→ ASSIGNMENT
Write out, word for word, the part of the listing below that opens with the line containing "How does a small" and closes with the line containing "Co-folded model of", keeping both of those lines and adding no others.
PROVIDED RECORDS section start
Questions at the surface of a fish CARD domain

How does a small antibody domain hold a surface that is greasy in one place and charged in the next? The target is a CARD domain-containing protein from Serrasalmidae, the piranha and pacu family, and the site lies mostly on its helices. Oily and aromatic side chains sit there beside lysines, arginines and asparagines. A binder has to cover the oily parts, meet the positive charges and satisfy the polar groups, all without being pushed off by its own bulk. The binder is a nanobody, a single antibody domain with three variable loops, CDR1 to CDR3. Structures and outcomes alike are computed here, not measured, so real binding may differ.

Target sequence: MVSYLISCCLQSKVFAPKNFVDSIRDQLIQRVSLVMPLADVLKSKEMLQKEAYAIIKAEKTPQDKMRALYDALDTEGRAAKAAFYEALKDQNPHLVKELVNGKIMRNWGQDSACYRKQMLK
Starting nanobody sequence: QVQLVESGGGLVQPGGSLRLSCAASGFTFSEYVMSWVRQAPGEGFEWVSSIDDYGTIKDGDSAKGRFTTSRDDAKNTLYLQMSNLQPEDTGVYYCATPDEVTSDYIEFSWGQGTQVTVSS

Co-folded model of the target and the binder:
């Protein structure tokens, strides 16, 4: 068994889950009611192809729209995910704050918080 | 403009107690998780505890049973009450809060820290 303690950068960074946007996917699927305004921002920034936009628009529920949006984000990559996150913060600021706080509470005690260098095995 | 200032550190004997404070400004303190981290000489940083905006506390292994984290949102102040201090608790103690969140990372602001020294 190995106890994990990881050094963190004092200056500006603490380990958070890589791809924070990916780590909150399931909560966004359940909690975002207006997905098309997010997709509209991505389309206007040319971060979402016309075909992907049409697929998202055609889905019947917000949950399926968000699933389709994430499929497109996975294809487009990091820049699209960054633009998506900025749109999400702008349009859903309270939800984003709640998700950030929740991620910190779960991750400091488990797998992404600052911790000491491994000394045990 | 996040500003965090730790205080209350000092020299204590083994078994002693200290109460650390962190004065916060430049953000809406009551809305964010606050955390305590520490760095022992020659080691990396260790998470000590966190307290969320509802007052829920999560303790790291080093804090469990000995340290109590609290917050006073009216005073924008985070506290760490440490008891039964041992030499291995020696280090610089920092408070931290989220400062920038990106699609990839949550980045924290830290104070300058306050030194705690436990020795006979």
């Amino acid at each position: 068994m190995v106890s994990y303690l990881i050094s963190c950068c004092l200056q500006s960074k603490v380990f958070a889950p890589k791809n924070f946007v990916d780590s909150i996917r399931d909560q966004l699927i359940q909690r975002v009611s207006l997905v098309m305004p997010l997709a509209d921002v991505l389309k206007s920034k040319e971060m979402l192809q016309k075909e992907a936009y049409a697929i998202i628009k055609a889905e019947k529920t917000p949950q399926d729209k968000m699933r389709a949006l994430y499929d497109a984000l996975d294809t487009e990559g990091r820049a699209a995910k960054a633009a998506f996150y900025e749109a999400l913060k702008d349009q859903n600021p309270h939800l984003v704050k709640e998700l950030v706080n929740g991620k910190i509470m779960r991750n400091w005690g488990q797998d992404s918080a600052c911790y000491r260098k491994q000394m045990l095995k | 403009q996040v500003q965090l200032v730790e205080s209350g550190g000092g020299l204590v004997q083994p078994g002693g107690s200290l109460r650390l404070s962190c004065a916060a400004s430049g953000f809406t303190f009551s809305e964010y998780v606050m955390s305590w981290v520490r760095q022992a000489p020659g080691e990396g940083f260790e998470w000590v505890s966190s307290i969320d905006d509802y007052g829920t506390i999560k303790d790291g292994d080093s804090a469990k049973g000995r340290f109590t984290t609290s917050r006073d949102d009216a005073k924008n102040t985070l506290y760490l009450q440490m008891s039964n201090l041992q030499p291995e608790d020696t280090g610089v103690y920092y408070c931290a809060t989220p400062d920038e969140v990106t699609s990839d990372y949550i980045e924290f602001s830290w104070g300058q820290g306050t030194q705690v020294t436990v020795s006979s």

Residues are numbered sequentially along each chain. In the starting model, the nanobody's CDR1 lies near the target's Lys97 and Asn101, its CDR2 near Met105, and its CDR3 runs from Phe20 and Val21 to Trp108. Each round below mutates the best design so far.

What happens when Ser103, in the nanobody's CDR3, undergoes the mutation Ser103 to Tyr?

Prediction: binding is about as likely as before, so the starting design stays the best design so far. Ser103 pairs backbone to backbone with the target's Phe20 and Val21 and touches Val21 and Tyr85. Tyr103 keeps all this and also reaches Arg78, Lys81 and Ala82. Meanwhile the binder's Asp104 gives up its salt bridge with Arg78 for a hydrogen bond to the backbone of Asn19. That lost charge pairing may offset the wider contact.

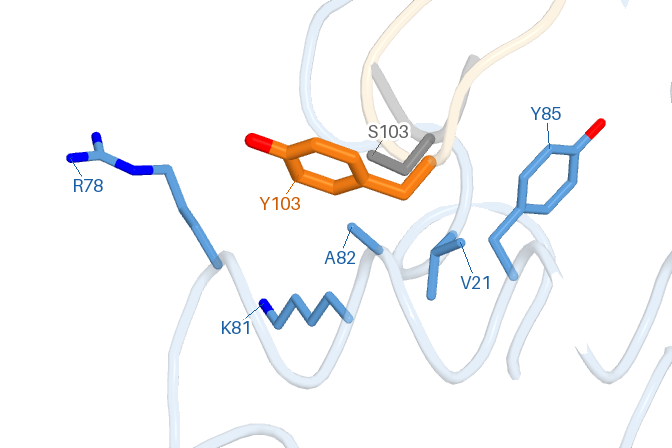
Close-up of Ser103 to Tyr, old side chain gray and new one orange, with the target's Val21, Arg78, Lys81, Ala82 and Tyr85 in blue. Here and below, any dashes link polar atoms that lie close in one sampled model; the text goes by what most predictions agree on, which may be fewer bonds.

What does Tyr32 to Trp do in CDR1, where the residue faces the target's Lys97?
PROVIDED RECORDS section end
→ ANSWER BELOW
How does a small antibody domain hold a surface that is greasy in one place and charged in the next? The target is a CARD domain-containing protein from Serrasalmidae, the piranha and pacu family, and the site lies mostly on its helices. Oily and aromatic side chains sit there beside lysines, arginines and asparagines. A binder has to cover the oily parts, meet the positive charges and satisfy the polar groups, all without being pushed off by its own bulk. The binder is a nanobody, a single antibody domain with three variable loops, CDR1 to CDR3. Structures and outcomes alike are computed here, not measured, so real binding may differ.

Target sequence: MVSYLISCCLQSKVFAPKNFVDSIRDQLIQRVSLVMPLADVLKSKEMLQKEAYAIIKAEKTPQDKMRALYDALDTEGRAAKAAFYEALKDQNPHLVKELVNGKIMRNWGQDSACYRKQMLK
Starting nanobody sequence: QVQLVESGGGLVQPGGSLRLSCAASGFTFSEYVMSWVRQAPGEGFEWVSSIDDYGTIKDGDSAKGRFTTSRDDAKNTLYLQMSNLQPEDTGVYYCATPDEVTSDYIEFSWGQGTQVTVSS

Co-folded model of the target and the binder:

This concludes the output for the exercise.